- TASK TO COMPLETE -
Although the entries contain pictures, copy only their text, exactly as written.

(Dataset items)
= = = =
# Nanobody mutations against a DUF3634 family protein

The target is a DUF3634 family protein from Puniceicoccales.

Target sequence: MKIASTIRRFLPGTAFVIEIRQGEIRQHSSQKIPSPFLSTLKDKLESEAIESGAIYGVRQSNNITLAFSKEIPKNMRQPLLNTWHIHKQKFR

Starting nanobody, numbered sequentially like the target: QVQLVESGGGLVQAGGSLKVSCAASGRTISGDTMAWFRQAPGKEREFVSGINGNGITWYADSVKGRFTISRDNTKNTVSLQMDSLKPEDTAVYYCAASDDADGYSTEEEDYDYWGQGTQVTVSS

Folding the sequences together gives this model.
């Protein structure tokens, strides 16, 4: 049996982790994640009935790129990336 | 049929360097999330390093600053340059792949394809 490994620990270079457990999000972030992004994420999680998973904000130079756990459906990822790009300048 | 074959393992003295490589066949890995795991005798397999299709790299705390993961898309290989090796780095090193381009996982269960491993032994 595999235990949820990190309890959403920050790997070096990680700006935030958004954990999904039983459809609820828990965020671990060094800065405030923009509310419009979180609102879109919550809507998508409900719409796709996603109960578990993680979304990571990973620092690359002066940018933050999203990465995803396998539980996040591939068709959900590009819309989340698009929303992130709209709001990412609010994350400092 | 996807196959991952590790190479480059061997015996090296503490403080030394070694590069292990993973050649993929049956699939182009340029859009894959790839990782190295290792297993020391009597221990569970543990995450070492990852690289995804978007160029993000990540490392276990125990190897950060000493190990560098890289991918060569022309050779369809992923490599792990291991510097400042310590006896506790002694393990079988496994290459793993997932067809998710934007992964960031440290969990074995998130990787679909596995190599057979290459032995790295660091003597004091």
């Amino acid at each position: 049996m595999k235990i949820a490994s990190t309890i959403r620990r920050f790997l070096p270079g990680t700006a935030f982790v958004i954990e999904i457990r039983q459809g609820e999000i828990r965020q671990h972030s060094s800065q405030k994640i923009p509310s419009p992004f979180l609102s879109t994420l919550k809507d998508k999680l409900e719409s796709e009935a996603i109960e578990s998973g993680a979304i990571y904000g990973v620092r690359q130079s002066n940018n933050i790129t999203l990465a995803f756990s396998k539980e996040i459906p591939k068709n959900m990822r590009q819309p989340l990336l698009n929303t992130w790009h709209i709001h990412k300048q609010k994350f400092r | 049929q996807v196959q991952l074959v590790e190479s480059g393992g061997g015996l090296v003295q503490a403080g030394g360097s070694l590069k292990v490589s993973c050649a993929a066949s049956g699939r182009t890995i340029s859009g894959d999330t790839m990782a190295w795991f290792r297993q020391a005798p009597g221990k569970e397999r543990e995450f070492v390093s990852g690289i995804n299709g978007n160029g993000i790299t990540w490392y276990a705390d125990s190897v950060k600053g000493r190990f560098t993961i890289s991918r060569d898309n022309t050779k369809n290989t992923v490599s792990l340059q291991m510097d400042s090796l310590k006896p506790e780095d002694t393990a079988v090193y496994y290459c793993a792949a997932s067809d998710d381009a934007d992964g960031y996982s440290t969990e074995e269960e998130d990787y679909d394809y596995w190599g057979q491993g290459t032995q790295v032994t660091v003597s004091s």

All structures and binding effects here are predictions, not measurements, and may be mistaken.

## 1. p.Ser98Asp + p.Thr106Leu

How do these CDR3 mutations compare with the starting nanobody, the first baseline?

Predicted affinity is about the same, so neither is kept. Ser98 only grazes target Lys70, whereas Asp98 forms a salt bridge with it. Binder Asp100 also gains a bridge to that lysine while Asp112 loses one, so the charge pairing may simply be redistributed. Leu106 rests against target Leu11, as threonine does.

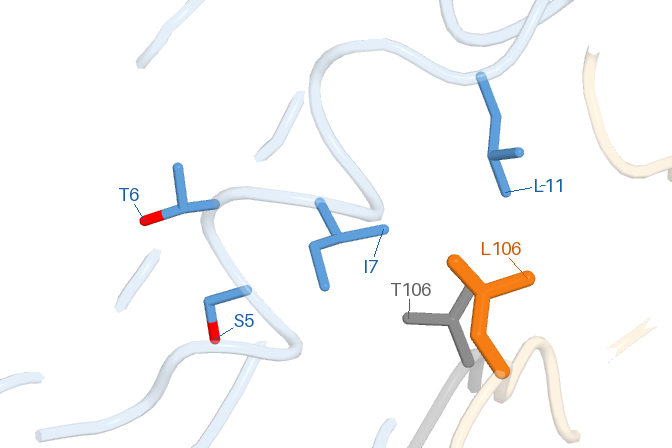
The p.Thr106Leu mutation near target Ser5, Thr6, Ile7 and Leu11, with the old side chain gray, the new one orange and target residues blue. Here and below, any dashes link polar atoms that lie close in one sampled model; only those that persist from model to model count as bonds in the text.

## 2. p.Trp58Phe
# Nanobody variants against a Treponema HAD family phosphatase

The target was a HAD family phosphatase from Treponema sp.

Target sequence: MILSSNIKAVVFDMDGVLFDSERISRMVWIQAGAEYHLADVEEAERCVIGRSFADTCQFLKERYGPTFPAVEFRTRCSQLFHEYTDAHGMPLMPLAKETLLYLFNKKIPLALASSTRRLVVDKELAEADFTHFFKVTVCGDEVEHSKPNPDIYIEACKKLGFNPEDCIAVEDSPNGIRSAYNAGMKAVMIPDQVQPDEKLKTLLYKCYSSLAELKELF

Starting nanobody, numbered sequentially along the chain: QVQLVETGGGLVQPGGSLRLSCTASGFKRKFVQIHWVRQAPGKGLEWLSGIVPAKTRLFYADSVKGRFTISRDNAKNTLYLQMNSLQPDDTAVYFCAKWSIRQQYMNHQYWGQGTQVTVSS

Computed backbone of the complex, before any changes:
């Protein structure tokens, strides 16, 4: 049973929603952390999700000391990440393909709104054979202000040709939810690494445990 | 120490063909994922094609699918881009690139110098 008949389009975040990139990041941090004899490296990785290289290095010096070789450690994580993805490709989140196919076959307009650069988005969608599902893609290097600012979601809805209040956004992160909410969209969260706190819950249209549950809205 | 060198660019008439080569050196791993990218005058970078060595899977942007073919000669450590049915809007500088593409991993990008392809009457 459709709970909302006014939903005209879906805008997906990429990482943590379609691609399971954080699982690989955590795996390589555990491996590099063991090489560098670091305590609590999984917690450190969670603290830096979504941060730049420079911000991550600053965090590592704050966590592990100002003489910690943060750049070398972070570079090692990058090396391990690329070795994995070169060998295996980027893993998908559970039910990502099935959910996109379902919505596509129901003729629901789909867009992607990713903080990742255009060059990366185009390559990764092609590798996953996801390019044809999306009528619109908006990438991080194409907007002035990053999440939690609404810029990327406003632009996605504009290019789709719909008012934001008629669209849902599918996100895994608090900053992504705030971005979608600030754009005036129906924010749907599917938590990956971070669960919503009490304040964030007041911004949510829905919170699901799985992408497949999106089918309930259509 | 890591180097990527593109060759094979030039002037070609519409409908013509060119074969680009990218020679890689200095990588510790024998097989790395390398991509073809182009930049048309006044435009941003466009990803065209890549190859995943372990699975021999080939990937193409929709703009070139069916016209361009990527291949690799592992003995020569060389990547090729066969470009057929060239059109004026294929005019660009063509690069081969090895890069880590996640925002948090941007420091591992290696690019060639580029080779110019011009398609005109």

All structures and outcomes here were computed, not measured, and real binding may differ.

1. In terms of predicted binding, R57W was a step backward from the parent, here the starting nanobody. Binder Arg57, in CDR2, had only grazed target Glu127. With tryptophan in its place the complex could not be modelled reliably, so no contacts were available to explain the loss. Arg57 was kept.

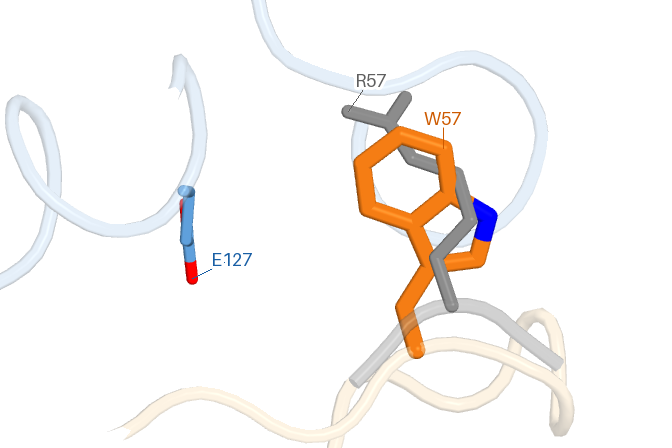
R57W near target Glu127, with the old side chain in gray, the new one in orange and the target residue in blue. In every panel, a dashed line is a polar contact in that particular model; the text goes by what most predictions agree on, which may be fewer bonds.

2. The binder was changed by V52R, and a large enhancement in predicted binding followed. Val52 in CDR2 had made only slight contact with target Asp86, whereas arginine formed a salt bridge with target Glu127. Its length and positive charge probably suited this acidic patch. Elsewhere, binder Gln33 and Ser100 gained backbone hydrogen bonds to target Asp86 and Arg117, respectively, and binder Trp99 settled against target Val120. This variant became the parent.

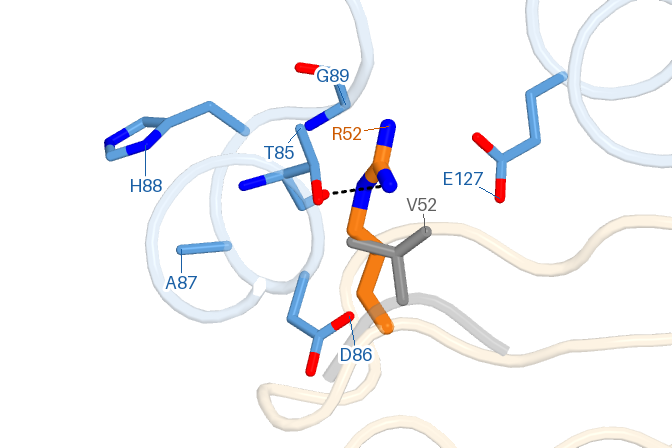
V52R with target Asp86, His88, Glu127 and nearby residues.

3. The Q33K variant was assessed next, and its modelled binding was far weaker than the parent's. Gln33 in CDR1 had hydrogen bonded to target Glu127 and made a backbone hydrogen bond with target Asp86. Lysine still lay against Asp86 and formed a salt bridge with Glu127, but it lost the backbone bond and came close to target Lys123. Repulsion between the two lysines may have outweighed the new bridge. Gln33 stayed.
= = = =
- OUTPUT FOR THIS TASK -
# Nanobody mutations against a DUF3634 family protein

The target is a DUF3634 family protein from Puniceicoccales.

Target sequence: MKIASTIRRFLPGTAFVIEIRQGEIRQHSSQKIPSPFLSTLKDKLESEAIESGAIYGVRQSNNITLAFSKEIPKNMRQPLLNTWHIHKQKFR

Starting nanobody, numbered sequentially like the target: QVQLVESGGGLVQAGGSLKVSCAASGRTISGDTMAWFRQAPGKEREFVSGINGNGITWYADSVKGRFTISRDNTKNTVSLQMDSLKPEDTAVYYCAASDDADGYSTEEEDYDYWGQGTQVTVSS

Folding the sequences together gives this model.
């Protein structure tokens, strides 16, 4: 049996982790994640009935790129990336 | 049929360097999330390093600053340059792949394809 490994620990270079457990999000972030992004994420999680998973904000130079756990459906990822790009300048 | 074959393992003295490589066949890995795991005798397999299709790299705390993961898309290989090796780095090193381009996982269960491993032994 595999235990949820990190309890959403920050790997070096990680700006935030958004954990999904039983459809609820828990965020671990060094800065405030923009509310419009979180609102879109919550809507998508409900719409796709996603109960578990993680979304990571990973620092690359002066940018933050999203990465995803396998539980996040591939068709959900590009819309989340698009929303992130709209709001990412609010994350400092 | 996807196959991952590790190479480059061997015996090296503490403080030394070694590069292990993973050649993929049956699939182009340029859009894959790839990782190295290792297993020391009597221990569970543990995450070492990852690289995804978007160029993000990540490392276990125990190897950060000493190990560098890289991918060569022309050779369809992923490599792990291991510097400042310590006896506790002694393990079988496994290459793993997932067809998710934007992964960031440290969990074995998130990787679909596995190599057979290459032995790295660091003597004091």
């Amino acid at each position: 049996m595999k235990i949820a490994s990190t309890i959403r620990r920050f790997l070096p270079g990680t700006a935030f982790v958004i954990e999904i457990r039983q459809g609820e999000i828990r965020q671990h972030s060094s800065q405030k994640i923009p509310s419009p992004f979180l609102s879109t994420l919550k809507d998508k999680l409900e719409s796709e009935a996603i109960e578990s998973g993680a979304i990571y904000g990973v620092r690359q130079s002066n940018n933050i790129t999203l990465a995803f756990s396998k539980e996040i459906p591939k068709n959900m990822r590009q819309p989340l990336l698009n929303t992130w790009h709209i709001h990412k300048q609010k994350f400092r | 049929q996807v196959q991952l074959v590790e190479s480059g393992g061997g015996l090296v003295q503490a403080g030394g360097s070694l590069k292990v490589s993973c050649a993929a066949s049956g699939r182009t890995i340029s859009g894959d999330t790839m990782a190295w795991f290792r297993q020391a005798p009597g221990k569970e397999r543990e995450f070492v390093s990852g690289i995804n299709g978007n160029g993000i790299t990540w490392y276990a705390d125990s190897v950060k600053g000493r190990f560098t993961i890289s991918r060569d898309n022309t050779k369809n290989t992923v490599s792990l340059q291991m510097d400042s090796l310590k006896p506790e780095d002694t393990a079988v090193y496994y290459c793993a792949a997932s067809d998710d381009a934007d992964g960031y996982s440290t969990e074995e269960e998130d990787y679909d394809y596995w190599g057979q491993g290459t032995q790295v032994t660091v003597s004091s």

All structures and binding effects here are predictions, not measurements, and may be mistaken.

## 1. p.Ser98Asp + p.Thr106Leu

How do these CDR3 mutations compare with the starting nanobody, the first baseline?

Predicted affinity is about the same, so neither is kept. Ser98 only grazes target Lys70, whereas Asp98 forms a salt bridge with it. Binder Asp100 also gains a bridge to that lysine while Asp112 loses one, so the charge pairing may simply be redistributed. Leu106 rests against target Leu11, as threonine does.

The p.Thr106Leu mutation near target Ser5, Thr6, Ile7 and Leu11, with the old side chain gray, the new one orange and target residues blue. Here and below, any dashes link polar atoms that lie close in one sampled model; only those that persist from model to model count as bonds in the text.

## 2. p.Trp58Phe
# Nanobody variants against a Treponema HAD family phosphatase

The target was a HAD family phosphatase from Treponema sp.

Target sequence: MILSSNIKAVVFDMDGVLFDSERISRMVWIQAGAEYHLADVEEAERCVIGRSFADTCQFLKERYGPTFPAVEFRTRCSQLFHEYTDAHGMPLMPLAKETLLYLFNKKIPLALASSTRRLVVDKELAEADFTHFFKVTVCGDEVEHSKPNPDIYIEACKKLGFNPEDCIAVEDSPNGIRSAYNAGMKAVMIPDQVQPDEKLKTLLYKCYSSLAELKELF

Starting nanobody, numbered sequentially along the chain: QVQLVETGGGLVQPGGSLRLSCTASGFKRKFVQIHWVRQAPGKGLEWLSGIVPAKTRLFYADSVKGRFTISRDNAKNTLYLQMNSLQPDDTAVYFCAKWSIRQQYMNHQYWGQGTQVTVSS

Computed backbone of the complex, before any changes:
């Protein structure tokens, strides 16, 4: 049973929603952390999700000391990440393909709104054979202000040709939810690494445990 | 120490063909994922094609699918881009690139110098 008949389009975040990139990041941090004899490296990785290289290095010096070789450690994580993805490709989140196919076959307009650069988005969608599902893609290097600012979601809805209040956004992160909410969209969260706190819950249209549950809205 | 060198660019008439080569050196791993990218005058970078060595899977942007073919000669450590049915809007500088593409991993990008392809009457 459709709970909302006014939903005209879906805008997906990429990482943590379609691609399971954080699982690989955590795996390589555990491996590099063991090489560098670091305590609590999984917690450190969670603290830096979504941060730049420079911000991550600053965090590592704050966590592990100002003489910690943060750049070398972070570079090692990058090396391990690329070795994995070169060998295996980027893993998908559970039910990502099935959910996109379902919505596509129901003729629901789909867009992607990713903080990742255009060059990366185009390559990764092609590798996953996801390019044809999306009528619109908006990438991080194409907007002035990053999440939690609404810029990327406003632009996605504009290019789709719909008012934001008629669209849902599918996100895994608090900053992504705030971005979608600030754009005036129906924010749907599917938590990956971070669960919503009490304040964030007041911004949510829905919170699901799985992408497949999106089918309930259509 | 890591180097990527593109060759094979030039002037070609519409409908013509060119074969680009990218020679890689200095990588510790024998097989790395390398991509073809182009930049048309006044435009941003466009990803065209890549190859995943372990699975021999080939990937193409929709703009070139069916016209361009990527291949690799592992003995020569060389990547090729066969470009057929060239059109004026294929005019660009063509690069081969090895890069880590996640925002948090941007420091591992290696690019060639580029080779110019011009398609005109």

All structures and outcomes here were computed, not measured, and real binding may differ.

1. In terms of predicted binding, R57W was a step backward from the parent, here the starting nanobody. Binder Arg57, in CDR2, had only grazed target Glu127. With tryptophan in its place the complex could not be modelled reliably, so no contacts were available to explain the loss. Arg57 was kept.

R57W near target Glu127, with the old side chain in gray, the new one in orange and the target residue in blue. In every panel, a dashed line is a polar contact in that particular model; the text goes by what most predictions agree on, which may be fewer bonds.

2. The binder was changed by V52R, and a large enhancement in predicted binding followed. Val52 in CDR2 had made only slight contact with target Asp86, whereas arginine formed a salt bridge with target Glu127. Its length and positive charge probably suited this acidic patch. Elsewhere, binder Gln33 and Ser100 gained backbone hydrogen bonds to target Asp86 and Arg117, respectively, and binder Trp99 settled against target Val120. This variant became the parent.

V52R with target Asp86, His88, Glu127 and nearby residues.

3. The Q33K variant was assessed next, and its modelled binding was far weaker than the parent's. Gln33 in CDR1 had hydrogen bonded to target Glu127 and made a backbone hydrogen bond with target Asp86. Lysine still lay against Asp86 and formed a salt bridge with Glu127, but it lost the backbone bond and came close to target Lys123. Repulsion between the two lysines may have outweighed the new bridge. Gln33 stayed.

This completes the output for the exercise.